WHAT YOU ARE ASKED TO DO »
For the material below, output exactly the span from the line with "Methionine in place of nanobody" to the line with "Q: What does proline", including both, and nothing besides.

EXERCISE DATA »
▬▬▬

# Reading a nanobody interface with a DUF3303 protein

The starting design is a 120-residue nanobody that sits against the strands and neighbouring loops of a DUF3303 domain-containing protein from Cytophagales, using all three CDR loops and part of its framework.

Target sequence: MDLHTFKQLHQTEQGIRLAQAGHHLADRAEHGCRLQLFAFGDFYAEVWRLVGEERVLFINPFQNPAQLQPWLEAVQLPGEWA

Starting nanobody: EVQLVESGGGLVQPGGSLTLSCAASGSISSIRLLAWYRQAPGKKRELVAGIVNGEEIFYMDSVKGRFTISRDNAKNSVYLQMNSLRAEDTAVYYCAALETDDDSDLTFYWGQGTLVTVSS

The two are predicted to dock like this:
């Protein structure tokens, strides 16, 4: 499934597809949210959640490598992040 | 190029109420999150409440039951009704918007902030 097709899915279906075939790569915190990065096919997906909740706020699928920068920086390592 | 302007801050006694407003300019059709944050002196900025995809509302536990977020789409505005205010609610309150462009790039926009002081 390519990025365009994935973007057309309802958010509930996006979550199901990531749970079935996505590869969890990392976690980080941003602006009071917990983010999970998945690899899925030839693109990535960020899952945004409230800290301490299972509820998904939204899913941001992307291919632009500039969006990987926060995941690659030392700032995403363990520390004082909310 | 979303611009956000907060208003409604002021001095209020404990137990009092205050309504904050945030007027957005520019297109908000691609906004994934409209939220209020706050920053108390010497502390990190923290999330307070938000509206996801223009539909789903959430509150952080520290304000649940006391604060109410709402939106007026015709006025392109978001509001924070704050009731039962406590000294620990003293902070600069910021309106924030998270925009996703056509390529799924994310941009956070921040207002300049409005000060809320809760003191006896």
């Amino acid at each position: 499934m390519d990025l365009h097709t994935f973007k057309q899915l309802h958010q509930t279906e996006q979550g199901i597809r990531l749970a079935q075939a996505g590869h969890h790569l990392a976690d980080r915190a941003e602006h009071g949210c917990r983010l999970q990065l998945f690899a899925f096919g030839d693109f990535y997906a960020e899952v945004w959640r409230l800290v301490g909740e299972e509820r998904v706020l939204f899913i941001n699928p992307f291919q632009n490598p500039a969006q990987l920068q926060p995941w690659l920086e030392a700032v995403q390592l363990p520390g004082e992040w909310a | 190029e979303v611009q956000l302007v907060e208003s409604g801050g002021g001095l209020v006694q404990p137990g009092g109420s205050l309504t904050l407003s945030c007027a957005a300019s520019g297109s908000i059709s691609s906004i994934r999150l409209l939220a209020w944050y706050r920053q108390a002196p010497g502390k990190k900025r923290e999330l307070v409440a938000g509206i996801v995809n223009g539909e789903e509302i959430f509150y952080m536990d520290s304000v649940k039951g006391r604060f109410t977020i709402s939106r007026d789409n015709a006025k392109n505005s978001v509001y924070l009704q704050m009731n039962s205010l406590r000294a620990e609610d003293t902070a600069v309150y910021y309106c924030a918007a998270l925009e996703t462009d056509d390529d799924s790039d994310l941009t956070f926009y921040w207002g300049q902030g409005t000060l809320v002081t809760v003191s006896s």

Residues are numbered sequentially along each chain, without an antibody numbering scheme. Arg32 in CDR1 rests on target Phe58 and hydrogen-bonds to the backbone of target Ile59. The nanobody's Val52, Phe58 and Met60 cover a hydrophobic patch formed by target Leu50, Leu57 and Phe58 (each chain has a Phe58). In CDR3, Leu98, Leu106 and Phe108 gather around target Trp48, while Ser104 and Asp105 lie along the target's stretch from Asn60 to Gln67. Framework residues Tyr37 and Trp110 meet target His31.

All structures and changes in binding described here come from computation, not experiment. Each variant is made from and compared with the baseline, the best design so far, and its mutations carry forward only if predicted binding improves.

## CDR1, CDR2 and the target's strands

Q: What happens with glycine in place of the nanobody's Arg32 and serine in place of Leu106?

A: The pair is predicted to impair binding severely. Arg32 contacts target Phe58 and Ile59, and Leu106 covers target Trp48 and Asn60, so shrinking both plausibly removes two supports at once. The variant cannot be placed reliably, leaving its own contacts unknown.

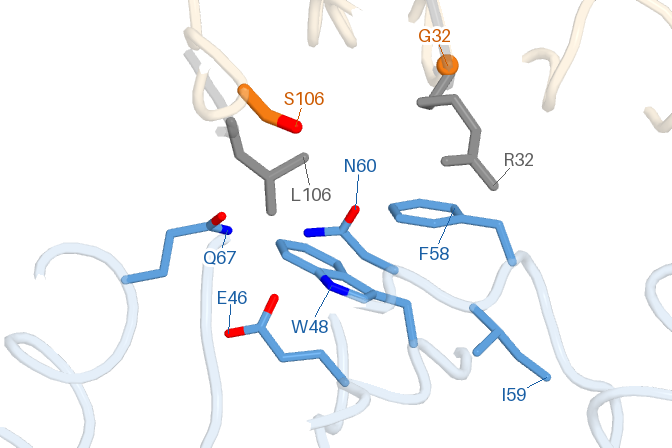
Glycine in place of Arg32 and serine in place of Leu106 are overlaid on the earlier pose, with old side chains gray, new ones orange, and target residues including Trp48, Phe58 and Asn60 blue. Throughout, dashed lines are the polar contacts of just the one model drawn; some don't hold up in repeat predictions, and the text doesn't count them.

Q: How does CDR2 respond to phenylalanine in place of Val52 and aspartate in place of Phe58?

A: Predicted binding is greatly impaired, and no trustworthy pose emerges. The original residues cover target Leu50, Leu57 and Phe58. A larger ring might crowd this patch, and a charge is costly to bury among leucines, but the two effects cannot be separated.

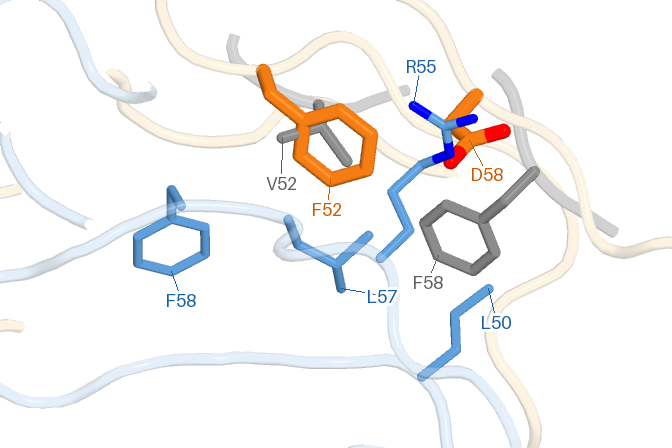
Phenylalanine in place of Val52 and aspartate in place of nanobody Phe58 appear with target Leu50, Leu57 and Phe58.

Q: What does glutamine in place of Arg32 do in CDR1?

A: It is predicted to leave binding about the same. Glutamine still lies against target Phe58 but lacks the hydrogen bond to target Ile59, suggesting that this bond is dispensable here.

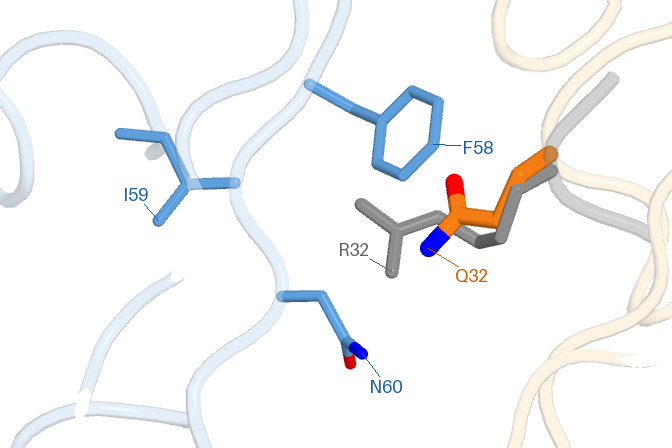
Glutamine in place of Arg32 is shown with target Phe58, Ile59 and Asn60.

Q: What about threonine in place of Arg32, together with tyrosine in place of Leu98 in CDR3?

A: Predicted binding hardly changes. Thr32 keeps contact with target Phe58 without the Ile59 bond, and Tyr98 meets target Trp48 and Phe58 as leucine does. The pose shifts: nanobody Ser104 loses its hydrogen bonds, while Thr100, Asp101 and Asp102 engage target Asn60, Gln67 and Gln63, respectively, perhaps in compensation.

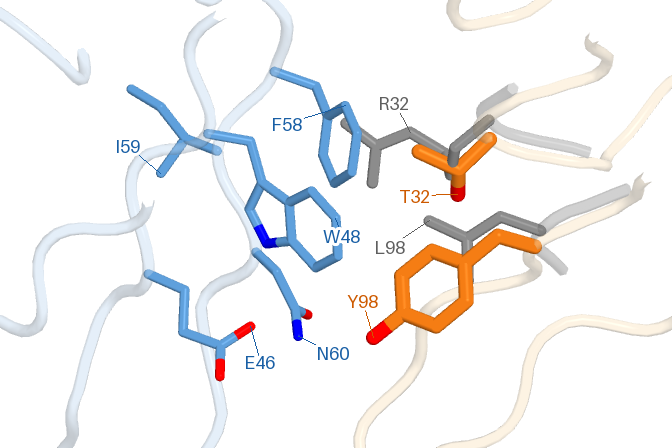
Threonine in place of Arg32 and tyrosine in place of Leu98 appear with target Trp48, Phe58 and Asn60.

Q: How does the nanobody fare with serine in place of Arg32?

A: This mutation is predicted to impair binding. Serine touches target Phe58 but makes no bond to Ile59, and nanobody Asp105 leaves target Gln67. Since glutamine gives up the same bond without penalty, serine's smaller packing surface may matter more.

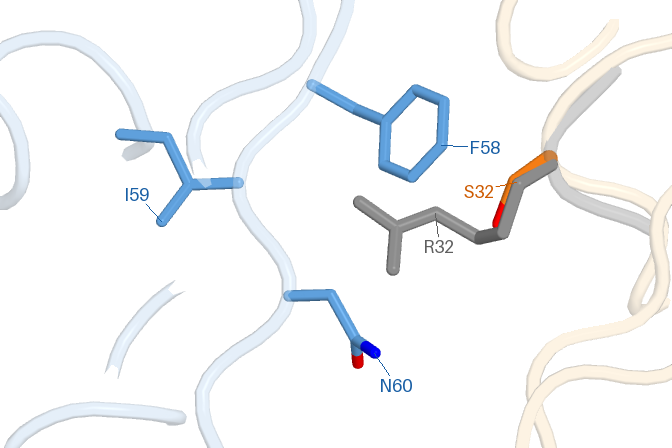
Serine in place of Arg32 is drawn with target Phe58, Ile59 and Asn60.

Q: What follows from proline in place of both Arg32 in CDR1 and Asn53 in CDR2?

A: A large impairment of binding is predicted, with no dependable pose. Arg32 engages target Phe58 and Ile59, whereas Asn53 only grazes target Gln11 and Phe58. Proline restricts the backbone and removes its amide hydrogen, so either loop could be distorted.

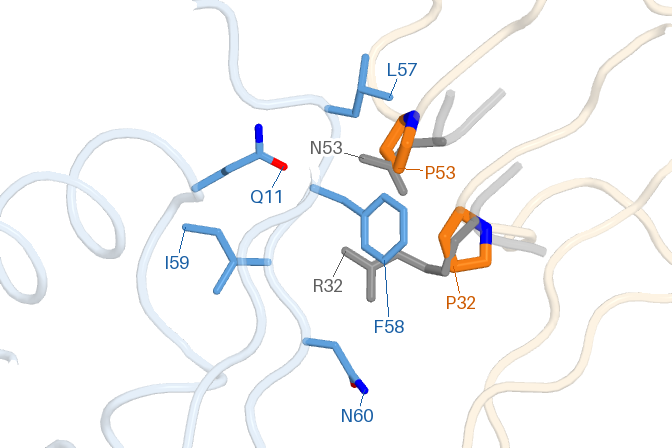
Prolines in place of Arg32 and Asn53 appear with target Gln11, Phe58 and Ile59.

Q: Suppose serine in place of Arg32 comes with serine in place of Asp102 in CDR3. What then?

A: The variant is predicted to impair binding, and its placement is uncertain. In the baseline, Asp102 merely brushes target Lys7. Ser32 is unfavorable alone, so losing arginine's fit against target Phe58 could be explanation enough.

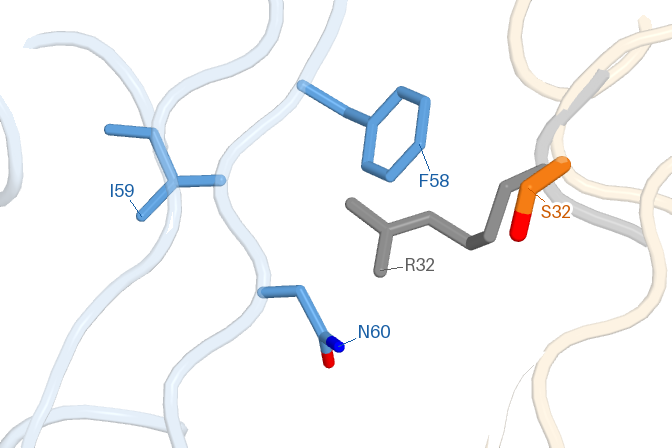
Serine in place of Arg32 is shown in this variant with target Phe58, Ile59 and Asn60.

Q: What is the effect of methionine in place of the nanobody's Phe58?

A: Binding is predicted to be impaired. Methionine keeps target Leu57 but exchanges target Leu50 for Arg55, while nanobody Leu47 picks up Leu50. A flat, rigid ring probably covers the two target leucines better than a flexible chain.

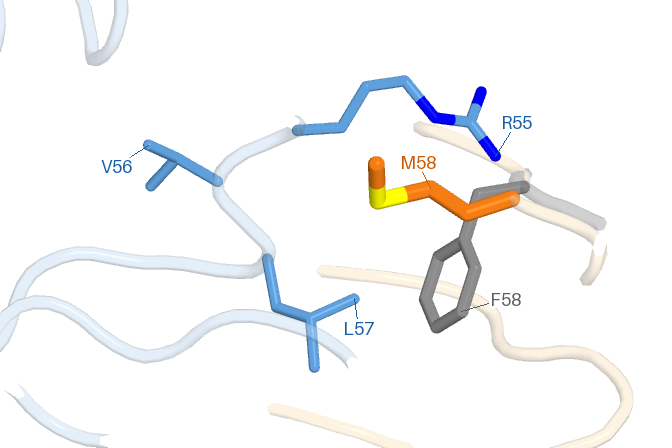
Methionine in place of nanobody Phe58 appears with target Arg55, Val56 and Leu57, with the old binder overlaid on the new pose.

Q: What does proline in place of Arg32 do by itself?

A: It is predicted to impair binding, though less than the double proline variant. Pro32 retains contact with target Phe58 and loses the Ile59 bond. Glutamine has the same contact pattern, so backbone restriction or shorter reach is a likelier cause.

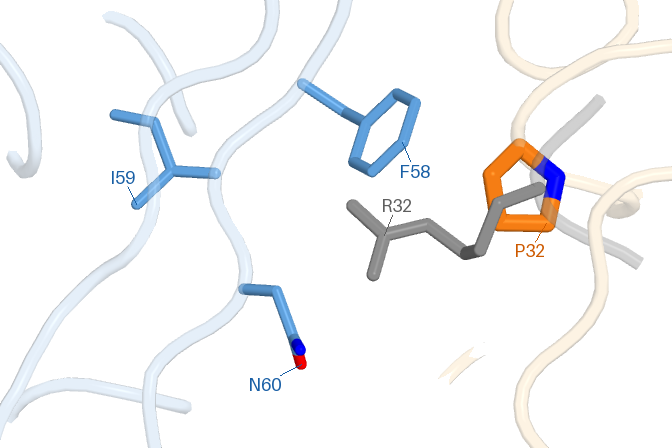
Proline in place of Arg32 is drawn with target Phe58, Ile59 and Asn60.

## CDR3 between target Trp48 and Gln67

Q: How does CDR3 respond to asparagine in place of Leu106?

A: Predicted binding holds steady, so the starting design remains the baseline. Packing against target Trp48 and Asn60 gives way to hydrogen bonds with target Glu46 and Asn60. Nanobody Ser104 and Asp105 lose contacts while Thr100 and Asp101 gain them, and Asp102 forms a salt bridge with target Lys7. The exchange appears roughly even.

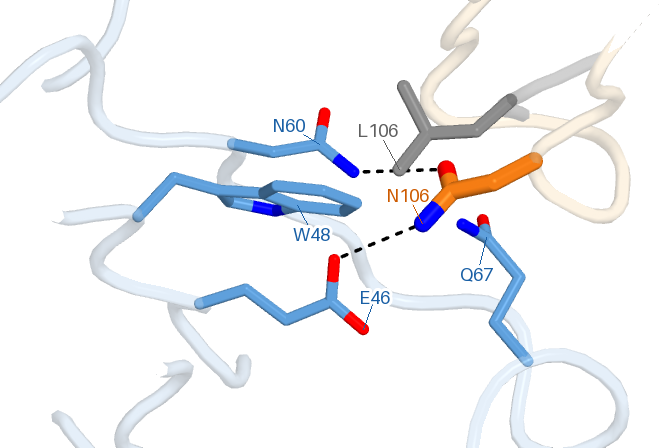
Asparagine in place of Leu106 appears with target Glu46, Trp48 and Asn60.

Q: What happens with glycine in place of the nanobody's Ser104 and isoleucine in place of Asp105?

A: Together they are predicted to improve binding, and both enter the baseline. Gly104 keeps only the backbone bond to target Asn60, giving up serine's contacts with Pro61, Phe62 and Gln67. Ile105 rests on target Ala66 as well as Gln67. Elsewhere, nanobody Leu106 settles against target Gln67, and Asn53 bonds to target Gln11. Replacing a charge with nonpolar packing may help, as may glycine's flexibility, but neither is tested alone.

▬▬▬

OUTPUT OF THE TASK »
Methionine in place of nanobody Phe58 appears with target Arg55, Val56 and Leu57, with the old binder overlaid on the new pose.

Q: What does proline in place of Arg32 do by itself?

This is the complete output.